There are confused but increasing indicators
of impending violence in Macedonia and Montenegro, and Serbia’s
future has not been resolved. Milosevic remains in control, although
increasingly isolated and faced with a desperate economic and social
situation. Ethnic unease among minorities in Serbia persists, and
political disaffection among Serbs is widespread. The international
community is increasingly concerned that efforts in Bosnia are not
succeeding, and that UNMIK’s effort in Kosovo has not gotten
started effectively. The potential for unrest, violence, and
paramilitary or even military action in the region is high.

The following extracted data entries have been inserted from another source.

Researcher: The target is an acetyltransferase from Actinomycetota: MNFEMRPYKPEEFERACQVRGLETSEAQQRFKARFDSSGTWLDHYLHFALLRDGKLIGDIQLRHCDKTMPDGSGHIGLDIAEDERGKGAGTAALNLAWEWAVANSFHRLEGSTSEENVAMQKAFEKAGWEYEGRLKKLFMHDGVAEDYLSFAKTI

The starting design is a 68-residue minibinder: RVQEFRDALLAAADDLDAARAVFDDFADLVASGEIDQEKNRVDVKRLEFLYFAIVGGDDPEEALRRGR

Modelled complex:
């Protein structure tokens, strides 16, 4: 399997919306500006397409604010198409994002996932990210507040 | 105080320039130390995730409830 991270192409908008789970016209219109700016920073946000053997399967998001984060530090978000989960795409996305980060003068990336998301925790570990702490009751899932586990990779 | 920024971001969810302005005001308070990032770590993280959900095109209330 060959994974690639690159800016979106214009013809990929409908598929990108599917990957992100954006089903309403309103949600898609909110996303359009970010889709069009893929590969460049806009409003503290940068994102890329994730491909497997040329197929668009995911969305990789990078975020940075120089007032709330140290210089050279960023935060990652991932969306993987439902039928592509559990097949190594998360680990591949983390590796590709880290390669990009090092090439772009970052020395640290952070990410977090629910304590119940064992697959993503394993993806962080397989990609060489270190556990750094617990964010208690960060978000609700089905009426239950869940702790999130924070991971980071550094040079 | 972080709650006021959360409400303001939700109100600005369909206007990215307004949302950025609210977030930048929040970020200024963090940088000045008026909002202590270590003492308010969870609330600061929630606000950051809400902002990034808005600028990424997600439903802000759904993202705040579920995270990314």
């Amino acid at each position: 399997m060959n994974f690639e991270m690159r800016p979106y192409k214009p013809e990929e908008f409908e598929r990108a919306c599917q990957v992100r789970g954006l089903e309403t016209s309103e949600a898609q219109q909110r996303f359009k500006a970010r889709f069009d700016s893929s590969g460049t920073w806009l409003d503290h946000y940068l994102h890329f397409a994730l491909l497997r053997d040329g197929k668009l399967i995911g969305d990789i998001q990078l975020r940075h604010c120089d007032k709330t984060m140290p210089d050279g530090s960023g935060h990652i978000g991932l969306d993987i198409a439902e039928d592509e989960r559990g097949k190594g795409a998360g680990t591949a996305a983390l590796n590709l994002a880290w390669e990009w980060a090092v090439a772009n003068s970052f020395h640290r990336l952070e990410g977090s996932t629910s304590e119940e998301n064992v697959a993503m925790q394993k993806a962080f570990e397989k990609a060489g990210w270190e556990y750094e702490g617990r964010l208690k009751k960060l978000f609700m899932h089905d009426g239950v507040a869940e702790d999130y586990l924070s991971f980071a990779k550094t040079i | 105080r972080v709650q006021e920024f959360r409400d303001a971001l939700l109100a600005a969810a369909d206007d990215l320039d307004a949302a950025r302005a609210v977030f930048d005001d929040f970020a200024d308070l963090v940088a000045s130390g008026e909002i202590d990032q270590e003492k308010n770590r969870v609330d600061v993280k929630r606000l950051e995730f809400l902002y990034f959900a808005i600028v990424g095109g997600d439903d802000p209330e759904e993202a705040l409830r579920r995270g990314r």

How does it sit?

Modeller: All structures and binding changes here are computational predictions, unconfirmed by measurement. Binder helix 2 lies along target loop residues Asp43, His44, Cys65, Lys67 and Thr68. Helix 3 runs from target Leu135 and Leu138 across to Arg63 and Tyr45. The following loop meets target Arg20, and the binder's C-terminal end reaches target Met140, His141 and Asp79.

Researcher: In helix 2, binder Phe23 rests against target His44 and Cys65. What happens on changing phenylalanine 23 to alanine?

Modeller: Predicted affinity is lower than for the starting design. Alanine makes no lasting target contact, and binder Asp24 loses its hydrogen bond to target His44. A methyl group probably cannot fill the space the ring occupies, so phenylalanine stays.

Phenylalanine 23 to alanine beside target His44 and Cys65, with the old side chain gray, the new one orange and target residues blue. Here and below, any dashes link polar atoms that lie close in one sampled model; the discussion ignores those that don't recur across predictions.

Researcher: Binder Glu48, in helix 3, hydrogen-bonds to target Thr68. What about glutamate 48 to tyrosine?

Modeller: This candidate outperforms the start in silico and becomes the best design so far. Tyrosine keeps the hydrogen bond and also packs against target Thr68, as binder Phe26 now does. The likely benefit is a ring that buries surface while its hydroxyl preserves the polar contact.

The West needs to hammer out soon an
international definition of, and approach to, the emerging problem
for effective response later on. One of the huge problems in
1991-1992 and 1998 was that European governments and the US had
conflicting evaluations of the danger of conflict outbreak in the
region and the consequences. They lacked an agreement on the nature
of the problem, let alone the solution. Without a unified assessment
of the danger growing now, their causes, and likely scenarios, there
will hardly be sufficient political will when and if a crisis
erupts. One advantage today is that approximately 80,000 troops
under NATO are now positioned in the area, mainly in Bosnia and
Kosovo. But the non-military efforts to build stability and
cooperation in the region are lagging and political solutions to the
underlying sources of tension and dispute have not been found.
There are different scenarios of how a new war
could ignite. War is more likely if outside powers continue to base
their policy on finding a "strong man" – Milosevic,
Tudjman, Thaci, etc. – and then counting on this chosen
agent to fulfill their policy hopes.
Here is a non-exhaustive list of possible
conflict:
- Civil war in Yugoslavia: Extreme Serb
nationalists such as Seselj against pro-Westerners in Serbia and
Montenegro –possibly inadvertently triggered by Western
assistance Milosevic will try to save his skin by appearing to
hold the middle ground.
- Montenegrin war of independence:
Independence-minded elements in Montenegro could provoke
resistance by pro-federation elements supported by Belgrade.
- Destabilization in Macedonia: Ethnic strife
between Slavs and Albanians could suck in Albania, Serbia and
less likely, Bulgaria and Greece. This may open the way for a
Serbian move against Kosovo and retaliation against Albanians
there.
- Albanians – from Kosovo or Tirana –
could see an opening and decide to make a move toward
"Greater Albania."
Presidential elections in Russia in June and
in the US in November may complicate matters and may reduce the
capacity for rapid reaction to the outbreak of a war. To prevent
renewed violence the time to prepare is now. Some recommendations
are:
- Prepare a standby combined
monitor/paramilitary police brigade for deployment to one or
more locations by the OSCE by February 1. Clear lines of
authority for military support or extraction should be provided.
- Expedite efforts to develop regional
projects and consultative mechanisms under the Stability Pact,
placing highest priority on security measures such as weapons
control and confidence-building measures.
- Fashion a US-European consensus on a policy
to bring Serbia back under the provisions and constraints of the
OSCE and the Stability Pact.
- Bend every effort to make effective the
UNMIK in Kosovo to eliminate the political vacuum there and
constrain Kosovar Albanian extremism.
- The UN Security Council should develop a
resolution providing support for a re-affirmation by NATO of its
April 1999 pledge to protect the territorial integrity of all
Balkan states. Such a declaration could deter aggression from
any quarter, provided NATO is ready—in both appearance and
fact--to carry it out.
- The West must have a clear strategy and
political goals for any use of force If political will is
lacking, like in Bosnia and Kosovo, we run the risk of making
hollow threats and being again manipulated by the locals.
- Prepare a policy to keep China informed and
to engage Russia diplomatically from the beginning. We went into
Rambouillet with a policy of keeping Russia and the UN outside
the deal. In the end we needed both. Develop a Contact Group
position on various predicted conflict scenarios or crisis
scenarios, so implementation can be turned over to NATO and OSCE
well in advance of the actual expected problem dates.